In fact, before the imposition of the Indian Act women did hold land collectively, but it wasn't the kind of ownership we look at now, which is fee simple, and you can trade it around or sell it. The ownership and the value of it was held by the family, with the women having as much say as anyone about how it was distributed, how it was broken up, and what it was used for. Once the Indian Act came into effect, there was, of course, the Westminster model, and the lands were broken up. I know that in a lot of communities, they only gave them to the male heads of the family.
I want to make a little bit more of a comment with respect to the place of women. I've done a lot of research in this area, and it reinforces what the elders are saying to us, that the women did hold.... As a matter of fact, I think the women held a higher place in our communities in a number of areas than did the men.
When you do your research, you see in a number of writings that when the non-aboriginal people came into our communities, one of the first things they said is this. What you need to do in order to--and these words I don't agree with--civilize the Indians is break the relationship between the men and the women. You need to instruct the men on how to treat their women, because their women have too much power. The women have too much of a place in the community and in decision-making; therefore, we need to ensure that the European men teach the Indian men how to treat the women.
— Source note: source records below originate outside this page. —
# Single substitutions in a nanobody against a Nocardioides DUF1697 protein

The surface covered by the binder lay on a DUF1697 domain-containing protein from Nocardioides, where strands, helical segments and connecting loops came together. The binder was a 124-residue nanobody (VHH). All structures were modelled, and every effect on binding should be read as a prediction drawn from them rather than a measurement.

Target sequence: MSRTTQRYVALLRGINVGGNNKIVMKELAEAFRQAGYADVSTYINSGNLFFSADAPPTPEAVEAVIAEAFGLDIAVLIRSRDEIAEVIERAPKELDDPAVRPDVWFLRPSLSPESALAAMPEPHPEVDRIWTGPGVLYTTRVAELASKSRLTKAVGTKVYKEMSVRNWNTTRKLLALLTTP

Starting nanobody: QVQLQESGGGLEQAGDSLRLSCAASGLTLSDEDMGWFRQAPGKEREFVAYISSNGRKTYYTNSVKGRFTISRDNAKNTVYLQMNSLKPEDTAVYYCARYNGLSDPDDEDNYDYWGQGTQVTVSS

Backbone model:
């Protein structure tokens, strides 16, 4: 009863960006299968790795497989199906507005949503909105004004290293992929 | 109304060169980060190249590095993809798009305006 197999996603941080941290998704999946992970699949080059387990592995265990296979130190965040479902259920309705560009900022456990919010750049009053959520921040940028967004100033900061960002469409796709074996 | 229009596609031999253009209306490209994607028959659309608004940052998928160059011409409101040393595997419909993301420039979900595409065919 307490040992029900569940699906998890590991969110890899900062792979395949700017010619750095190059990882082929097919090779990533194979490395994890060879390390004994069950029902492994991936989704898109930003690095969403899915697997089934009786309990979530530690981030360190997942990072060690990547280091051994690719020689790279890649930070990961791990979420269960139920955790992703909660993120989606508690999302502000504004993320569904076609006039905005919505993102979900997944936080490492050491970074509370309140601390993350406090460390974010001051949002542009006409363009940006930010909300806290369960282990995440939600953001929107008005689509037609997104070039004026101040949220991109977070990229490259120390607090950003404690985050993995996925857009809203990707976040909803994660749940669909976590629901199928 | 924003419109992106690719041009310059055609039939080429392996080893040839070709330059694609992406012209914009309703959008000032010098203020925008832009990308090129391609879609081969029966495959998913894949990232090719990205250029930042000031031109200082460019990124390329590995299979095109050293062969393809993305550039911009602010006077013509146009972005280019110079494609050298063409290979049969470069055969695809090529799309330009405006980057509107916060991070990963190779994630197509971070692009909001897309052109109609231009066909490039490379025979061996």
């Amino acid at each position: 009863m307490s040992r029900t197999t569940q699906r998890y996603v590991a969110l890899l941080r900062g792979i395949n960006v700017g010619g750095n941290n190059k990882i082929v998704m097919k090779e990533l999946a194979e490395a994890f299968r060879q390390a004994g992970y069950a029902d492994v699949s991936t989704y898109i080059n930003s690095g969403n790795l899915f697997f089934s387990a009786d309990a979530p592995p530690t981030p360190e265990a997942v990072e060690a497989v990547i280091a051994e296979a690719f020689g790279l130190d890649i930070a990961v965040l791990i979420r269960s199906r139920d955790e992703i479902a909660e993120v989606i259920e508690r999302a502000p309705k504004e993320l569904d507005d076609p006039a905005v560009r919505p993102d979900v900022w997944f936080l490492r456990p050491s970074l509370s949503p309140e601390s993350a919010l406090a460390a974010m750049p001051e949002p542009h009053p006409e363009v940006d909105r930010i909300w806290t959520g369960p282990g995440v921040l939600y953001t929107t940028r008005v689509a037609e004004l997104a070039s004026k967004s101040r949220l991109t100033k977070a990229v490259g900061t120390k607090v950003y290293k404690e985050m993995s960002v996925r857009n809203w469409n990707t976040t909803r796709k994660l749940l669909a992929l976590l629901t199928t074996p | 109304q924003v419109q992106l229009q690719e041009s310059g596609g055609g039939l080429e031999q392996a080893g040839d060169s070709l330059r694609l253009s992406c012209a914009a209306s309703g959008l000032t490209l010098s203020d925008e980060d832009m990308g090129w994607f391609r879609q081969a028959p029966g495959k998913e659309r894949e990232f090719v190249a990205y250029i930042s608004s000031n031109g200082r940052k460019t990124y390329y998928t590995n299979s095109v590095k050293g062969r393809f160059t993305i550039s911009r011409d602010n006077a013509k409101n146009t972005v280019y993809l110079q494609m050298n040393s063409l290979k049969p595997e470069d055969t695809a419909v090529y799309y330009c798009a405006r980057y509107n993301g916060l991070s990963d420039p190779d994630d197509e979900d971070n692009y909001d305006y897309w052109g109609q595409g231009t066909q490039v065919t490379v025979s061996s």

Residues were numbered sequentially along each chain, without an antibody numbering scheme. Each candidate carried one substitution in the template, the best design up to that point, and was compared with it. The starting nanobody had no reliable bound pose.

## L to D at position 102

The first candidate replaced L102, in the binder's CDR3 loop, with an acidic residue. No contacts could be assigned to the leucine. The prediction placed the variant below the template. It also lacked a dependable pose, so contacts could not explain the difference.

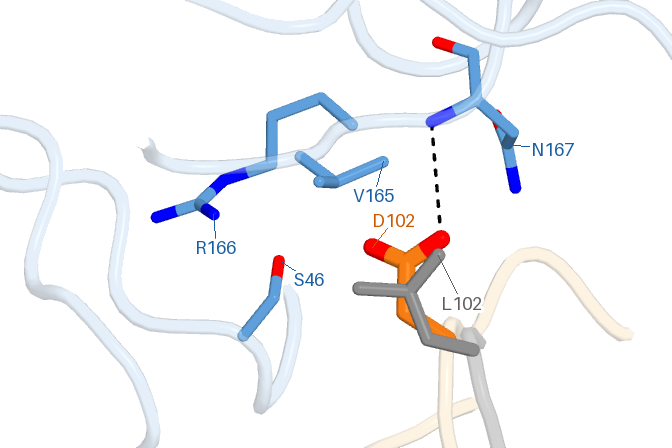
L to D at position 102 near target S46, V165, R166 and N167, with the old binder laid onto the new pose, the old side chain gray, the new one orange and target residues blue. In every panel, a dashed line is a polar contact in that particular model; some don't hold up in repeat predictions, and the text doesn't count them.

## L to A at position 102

The women in our communities know this, and they are still holding on to all the culture, all the history, all the stories. The women hold those, and as the givers of life, they hold a very high position. That's what we're talking about when we talk about returning to those traditional values and ensuring that when we build our communities from the ground up, which we want to do, we have the place of women, which is at a much higher place than it is in the non-aboriginal community, I'm sorry to say.